Damage prevention Q&A with Nathan Stewart

Mike Jones
Can you tell us what your day-to-day looks like? What are some of the major initiatives that you currently lead at Black Hills Energy?

Nathan Stewart
Every day has its own set of different, unique challenges and opportunities. We've tried to put in initiative after initiative the last couple of years. Some of the things we're currently working on is, obviously, with the Urbint application and using that to guide some of our activities. We're also doing some things on the locating side. We're trying to standardize all of our equipment. And we've gone through the process of bringing some locates in-house and helping to make that transition. We’re also working with our legislatures on improving our state laws in all six of our states.

Mike Jones
Help us understand a little bit more about Black Hills Energy’s damage prevention efforts throughout the years. Did you try anything in the past that was unsuccessful or anything that was successful, and what got you to eventually choosing Urbint as your damage prevention solution?

Nathan Stewart
Starting in Nebraska, we decided to go with a more aggressive approach to damage prevention. We were very successful basically doing a review of every damage and following up with who is responsible.

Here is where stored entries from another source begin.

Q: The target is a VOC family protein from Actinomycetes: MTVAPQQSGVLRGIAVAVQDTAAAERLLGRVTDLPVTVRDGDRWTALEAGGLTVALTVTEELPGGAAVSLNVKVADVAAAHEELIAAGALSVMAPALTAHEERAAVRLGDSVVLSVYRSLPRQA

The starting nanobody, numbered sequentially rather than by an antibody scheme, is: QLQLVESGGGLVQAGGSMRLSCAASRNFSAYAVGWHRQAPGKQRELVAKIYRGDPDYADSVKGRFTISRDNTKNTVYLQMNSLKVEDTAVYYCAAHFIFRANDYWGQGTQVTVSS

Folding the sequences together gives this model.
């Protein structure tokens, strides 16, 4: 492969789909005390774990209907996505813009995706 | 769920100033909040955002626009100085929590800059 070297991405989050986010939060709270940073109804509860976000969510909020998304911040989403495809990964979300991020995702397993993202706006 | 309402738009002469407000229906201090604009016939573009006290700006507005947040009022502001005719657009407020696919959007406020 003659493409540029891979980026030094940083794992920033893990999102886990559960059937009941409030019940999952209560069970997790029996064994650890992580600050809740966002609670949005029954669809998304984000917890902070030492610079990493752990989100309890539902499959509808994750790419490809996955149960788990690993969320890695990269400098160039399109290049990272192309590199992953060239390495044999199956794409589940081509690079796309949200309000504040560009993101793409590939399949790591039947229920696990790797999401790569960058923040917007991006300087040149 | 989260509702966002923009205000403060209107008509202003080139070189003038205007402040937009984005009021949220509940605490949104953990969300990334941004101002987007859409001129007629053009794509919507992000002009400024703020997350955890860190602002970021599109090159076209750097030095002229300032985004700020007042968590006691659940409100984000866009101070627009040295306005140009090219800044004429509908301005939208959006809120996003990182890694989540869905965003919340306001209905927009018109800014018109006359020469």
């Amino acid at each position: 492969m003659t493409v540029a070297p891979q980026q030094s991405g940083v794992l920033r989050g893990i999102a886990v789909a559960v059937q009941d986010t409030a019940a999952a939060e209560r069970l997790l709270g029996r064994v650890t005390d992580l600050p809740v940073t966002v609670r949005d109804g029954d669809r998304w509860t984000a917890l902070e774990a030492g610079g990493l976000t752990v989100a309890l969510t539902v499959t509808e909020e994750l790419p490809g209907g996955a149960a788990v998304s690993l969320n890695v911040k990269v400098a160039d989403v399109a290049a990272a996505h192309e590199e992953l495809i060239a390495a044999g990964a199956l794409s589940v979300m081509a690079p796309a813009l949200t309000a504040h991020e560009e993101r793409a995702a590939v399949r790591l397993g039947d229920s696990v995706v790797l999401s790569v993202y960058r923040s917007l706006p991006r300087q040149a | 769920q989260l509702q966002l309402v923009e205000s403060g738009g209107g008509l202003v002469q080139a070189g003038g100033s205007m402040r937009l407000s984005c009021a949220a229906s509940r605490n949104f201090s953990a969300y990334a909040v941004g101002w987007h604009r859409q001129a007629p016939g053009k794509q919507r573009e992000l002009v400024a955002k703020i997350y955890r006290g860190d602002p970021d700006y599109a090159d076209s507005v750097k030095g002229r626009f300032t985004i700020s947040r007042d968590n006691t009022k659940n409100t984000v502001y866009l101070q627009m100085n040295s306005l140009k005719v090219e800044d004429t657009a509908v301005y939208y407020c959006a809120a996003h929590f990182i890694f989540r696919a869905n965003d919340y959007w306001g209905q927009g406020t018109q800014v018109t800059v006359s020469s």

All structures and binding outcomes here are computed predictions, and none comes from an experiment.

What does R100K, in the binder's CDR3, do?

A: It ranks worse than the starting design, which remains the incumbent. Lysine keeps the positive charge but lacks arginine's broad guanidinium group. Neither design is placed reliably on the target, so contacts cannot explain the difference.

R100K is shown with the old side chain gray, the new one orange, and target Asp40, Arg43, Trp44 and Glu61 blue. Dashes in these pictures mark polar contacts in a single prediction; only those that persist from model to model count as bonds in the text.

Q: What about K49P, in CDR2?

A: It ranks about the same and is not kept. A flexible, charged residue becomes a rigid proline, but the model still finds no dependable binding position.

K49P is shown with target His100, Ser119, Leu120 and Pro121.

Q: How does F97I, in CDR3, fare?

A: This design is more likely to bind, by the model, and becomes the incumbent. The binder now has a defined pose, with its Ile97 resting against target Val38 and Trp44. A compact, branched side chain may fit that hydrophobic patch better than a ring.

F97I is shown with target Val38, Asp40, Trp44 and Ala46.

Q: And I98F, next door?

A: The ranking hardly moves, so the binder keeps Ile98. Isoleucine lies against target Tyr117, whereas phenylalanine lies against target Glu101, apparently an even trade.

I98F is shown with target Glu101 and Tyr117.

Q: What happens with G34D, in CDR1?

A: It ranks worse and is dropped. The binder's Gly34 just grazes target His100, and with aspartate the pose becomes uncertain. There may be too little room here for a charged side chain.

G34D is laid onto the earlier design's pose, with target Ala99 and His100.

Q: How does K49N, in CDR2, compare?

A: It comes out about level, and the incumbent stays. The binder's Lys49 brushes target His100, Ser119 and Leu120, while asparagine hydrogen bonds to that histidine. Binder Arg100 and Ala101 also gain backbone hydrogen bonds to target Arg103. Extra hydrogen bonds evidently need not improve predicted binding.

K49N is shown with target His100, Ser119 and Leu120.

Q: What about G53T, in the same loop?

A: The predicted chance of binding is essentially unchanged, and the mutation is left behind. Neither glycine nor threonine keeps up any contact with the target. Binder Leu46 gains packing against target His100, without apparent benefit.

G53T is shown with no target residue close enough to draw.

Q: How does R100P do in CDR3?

Trying to correct that so this never happens again.

And then really trying to go out and do field-level training, even to the point of rolling up on the side of the curb with a TV stand, plug it into the cigarette lighter so that you can show people pictures or video of explosions and try to really show people the danger of what they're digging around to every day. And really just trying to be out more at the field level with the person actually digging on the backhoe. Trying to help him understand what the danger is of what he's working around.

We took our hits from around 4 per 1,000 to 1.5 over a three or four year period. That led to a bigger discussion in the company to say we should probably be trying these types of things and all six of our states.

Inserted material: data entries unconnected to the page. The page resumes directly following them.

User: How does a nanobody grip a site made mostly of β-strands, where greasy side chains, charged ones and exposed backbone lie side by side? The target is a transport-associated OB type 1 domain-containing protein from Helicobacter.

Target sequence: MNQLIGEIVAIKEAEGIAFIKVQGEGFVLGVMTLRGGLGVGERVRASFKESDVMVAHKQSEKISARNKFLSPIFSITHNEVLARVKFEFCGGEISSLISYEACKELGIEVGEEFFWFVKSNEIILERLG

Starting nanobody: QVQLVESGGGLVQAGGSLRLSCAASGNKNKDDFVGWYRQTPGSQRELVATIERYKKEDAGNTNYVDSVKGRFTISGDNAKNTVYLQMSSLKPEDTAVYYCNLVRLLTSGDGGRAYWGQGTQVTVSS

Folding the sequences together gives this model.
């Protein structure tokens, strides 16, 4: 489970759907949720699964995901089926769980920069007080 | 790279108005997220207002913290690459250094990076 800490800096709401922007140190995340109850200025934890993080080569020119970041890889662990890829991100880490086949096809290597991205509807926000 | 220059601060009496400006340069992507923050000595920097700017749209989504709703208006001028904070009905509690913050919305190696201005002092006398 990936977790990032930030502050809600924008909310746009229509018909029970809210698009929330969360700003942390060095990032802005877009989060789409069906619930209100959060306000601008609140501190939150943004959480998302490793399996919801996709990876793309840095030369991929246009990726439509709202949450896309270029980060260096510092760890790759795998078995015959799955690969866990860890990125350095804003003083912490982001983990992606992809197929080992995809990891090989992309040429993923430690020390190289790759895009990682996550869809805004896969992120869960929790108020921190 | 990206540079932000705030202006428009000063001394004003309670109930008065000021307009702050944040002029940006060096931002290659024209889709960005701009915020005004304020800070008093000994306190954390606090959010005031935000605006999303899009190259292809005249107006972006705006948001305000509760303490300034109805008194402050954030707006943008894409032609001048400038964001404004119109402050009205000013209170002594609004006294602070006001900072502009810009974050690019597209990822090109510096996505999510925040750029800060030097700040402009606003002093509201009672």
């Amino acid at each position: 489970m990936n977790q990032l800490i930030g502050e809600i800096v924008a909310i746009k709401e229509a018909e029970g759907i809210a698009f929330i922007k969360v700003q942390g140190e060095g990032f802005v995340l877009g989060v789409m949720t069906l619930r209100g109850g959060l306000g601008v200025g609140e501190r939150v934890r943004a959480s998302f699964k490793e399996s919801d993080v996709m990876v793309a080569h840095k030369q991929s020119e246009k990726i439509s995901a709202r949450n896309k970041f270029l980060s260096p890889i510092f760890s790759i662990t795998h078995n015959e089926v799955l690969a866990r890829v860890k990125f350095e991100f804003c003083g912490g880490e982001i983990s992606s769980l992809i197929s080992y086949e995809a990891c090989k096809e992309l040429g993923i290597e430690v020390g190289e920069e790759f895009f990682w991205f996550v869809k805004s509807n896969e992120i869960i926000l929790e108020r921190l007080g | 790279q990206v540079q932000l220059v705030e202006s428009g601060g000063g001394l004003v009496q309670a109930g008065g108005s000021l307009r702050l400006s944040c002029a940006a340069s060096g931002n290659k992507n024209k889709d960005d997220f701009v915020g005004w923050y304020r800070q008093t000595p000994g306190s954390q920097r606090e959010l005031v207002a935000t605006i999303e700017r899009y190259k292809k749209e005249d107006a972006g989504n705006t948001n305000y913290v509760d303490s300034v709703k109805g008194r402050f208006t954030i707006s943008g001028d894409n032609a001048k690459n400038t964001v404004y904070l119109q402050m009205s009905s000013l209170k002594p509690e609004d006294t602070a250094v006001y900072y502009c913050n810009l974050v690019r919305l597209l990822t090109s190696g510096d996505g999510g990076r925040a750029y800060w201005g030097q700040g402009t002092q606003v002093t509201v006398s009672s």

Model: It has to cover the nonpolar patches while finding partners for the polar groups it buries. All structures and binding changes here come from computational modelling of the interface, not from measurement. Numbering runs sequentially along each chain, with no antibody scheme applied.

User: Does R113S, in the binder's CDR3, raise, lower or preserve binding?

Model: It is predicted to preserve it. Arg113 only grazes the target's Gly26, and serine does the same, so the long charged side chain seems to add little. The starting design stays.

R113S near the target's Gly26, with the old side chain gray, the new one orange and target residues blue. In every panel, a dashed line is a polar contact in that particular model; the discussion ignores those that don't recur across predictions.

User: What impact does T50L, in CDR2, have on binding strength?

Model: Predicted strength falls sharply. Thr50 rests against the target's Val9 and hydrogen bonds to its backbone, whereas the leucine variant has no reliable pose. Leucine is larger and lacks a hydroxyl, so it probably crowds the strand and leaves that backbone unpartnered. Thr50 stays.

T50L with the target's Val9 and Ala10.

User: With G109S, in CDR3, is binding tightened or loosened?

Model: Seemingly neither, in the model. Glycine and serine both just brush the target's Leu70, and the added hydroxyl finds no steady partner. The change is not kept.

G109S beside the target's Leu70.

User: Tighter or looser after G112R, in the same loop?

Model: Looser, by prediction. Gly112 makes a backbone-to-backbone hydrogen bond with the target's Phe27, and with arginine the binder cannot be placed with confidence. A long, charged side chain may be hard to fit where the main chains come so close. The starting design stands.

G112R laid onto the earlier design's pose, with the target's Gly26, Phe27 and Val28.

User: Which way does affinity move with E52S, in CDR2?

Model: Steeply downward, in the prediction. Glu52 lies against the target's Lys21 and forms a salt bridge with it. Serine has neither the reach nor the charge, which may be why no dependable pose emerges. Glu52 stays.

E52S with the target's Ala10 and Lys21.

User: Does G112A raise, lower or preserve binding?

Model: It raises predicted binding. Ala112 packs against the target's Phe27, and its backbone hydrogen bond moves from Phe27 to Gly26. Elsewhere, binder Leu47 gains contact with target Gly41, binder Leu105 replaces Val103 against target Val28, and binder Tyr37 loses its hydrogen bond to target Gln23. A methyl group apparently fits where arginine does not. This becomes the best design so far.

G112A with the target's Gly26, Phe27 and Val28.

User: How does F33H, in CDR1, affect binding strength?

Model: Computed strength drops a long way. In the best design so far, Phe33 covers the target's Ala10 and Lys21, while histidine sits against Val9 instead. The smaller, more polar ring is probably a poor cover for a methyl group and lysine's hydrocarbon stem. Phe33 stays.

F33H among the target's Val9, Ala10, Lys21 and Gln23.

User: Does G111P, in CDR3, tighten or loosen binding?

That’s been the process over the last three years of building a team. We had no dedicated damage prevention folks. Now, we've got 10 that are dedicated to the cause.

I would say there's a lot of things that we tried that we probably don't do as much anymore. But, some of the core things that we started with, which are really just field-level interaction with excavation crews, as much training as we can roll out the door. And really I would say the last year or two we've really focused on site visits and making as many site visits to excavation crews, not only with my team, but with the broader operations team at Black Hills.

Mike Jones
When you got started trying to pitch this idea of using predictive analytics to help drive your decision making, did you encounter any hesitancy within? What were those hesitations and how did you eventually overcome that?

Nathan Stewart
People are often very resistant to change. There definitely were people that were highly skeptical and questioned it, which is a good thing, right? To make sure that what we're going to be spending our time and attention on is actually effective.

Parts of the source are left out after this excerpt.